2011年4月9日土曜日

エコなコーヒー:エコなコンセプトを活かしたビジネスがはやっているけど、その顧客となることでもその恩恵を受けられる。

サンフランシスコは一般的に食べ物にうるさい。というのは、味だけでなく、オーガニックかどうか、フェアトレードかどうかなど、生産過程を含めたサプライチェーン全体にもうるさい。そして「正しく」生産、販売されているものを口にするためには、数ドルを余分に払うことは構わないという人たちがたくさんいる。

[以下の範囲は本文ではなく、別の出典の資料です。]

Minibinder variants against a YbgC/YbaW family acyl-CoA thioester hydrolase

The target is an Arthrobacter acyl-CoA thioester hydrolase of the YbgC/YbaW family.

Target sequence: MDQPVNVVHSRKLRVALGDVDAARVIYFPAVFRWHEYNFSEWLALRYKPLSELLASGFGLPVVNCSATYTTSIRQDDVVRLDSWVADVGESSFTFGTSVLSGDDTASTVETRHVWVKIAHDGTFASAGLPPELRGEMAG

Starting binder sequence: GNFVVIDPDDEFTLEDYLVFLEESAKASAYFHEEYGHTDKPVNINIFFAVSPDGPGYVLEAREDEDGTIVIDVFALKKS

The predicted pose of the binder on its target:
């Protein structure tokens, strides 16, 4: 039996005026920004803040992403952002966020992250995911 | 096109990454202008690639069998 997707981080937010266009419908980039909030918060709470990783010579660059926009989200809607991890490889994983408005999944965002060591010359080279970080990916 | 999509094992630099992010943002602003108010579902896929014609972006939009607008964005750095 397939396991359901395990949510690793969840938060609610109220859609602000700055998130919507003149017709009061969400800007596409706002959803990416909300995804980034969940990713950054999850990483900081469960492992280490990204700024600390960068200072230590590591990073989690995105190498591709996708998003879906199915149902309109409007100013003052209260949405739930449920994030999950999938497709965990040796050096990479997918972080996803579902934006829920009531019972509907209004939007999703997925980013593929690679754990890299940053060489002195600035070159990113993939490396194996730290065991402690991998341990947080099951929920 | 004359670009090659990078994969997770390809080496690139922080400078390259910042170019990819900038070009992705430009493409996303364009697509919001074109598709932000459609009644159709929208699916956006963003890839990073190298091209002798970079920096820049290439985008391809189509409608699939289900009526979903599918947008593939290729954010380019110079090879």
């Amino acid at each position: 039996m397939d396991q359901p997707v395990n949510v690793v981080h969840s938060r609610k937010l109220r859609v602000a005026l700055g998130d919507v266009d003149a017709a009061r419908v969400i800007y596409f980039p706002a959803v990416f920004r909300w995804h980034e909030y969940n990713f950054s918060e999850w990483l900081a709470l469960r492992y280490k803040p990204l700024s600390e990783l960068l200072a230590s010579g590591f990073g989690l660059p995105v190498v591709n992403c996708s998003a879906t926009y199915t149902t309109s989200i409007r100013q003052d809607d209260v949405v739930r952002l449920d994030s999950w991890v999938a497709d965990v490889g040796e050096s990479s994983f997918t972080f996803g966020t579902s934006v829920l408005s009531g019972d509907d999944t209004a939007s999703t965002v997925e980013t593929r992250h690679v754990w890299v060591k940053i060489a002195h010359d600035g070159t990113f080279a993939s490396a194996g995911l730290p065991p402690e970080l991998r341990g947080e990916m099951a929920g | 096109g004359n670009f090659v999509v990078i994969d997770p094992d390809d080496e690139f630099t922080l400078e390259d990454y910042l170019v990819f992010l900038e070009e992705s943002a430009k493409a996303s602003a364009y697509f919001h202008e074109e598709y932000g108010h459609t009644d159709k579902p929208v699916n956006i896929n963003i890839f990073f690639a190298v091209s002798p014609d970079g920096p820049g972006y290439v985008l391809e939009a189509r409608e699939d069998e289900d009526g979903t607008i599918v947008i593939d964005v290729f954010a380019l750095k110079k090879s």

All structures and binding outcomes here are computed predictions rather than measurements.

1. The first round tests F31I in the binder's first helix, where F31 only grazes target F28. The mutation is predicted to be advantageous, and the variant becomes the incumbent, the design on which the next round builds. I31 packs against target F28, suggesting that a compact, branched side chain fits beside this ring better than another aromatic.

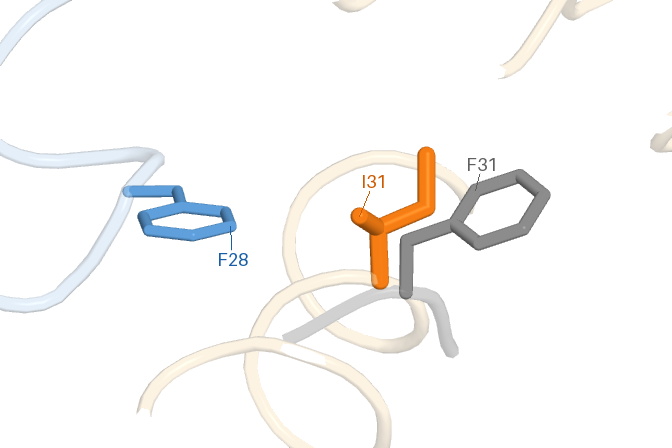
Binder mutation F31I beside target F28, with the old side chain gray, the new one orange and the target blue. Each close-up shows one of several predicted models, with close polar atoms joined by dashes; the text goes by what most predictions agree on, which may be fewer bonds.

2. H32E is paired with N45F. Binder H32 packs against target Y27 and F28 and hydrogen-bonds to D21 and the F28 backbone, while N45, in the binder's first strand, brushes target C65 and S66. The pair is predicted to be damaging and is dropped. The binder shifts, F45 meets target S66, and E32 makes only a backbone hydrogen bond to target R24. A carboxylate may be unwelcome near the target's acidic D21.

Bay Area 発祥の食べ物ブランドと言えばいろいろあるけれど、コーヒーショップのblue bottle coffeeなどもその一つ。注文を受けるごとにドリップ方式で入れるコーヒーは、喫茶店文化が根付く日本では珍しくないけど、紙コップに入れて気軽にテイクアウトするコーヒーが主流なアメリカでは、食通の心をくずぐる。

このベイエリア、2010年のデータによると、コーヒーの一人あたり平均消費量は全米のトップに名を連ねている。サンノゼは全米3位、サンフランシスコは全米5位。

そんな中で最近話題のコーヒーショップが、その名も「Bicycle Coffee」。エコとコーヒーをこよなく愛するサンフランシスコ人ならではのコンセプトだが、名前の通り、どこでも自転車でコーヒーを届けてくれる。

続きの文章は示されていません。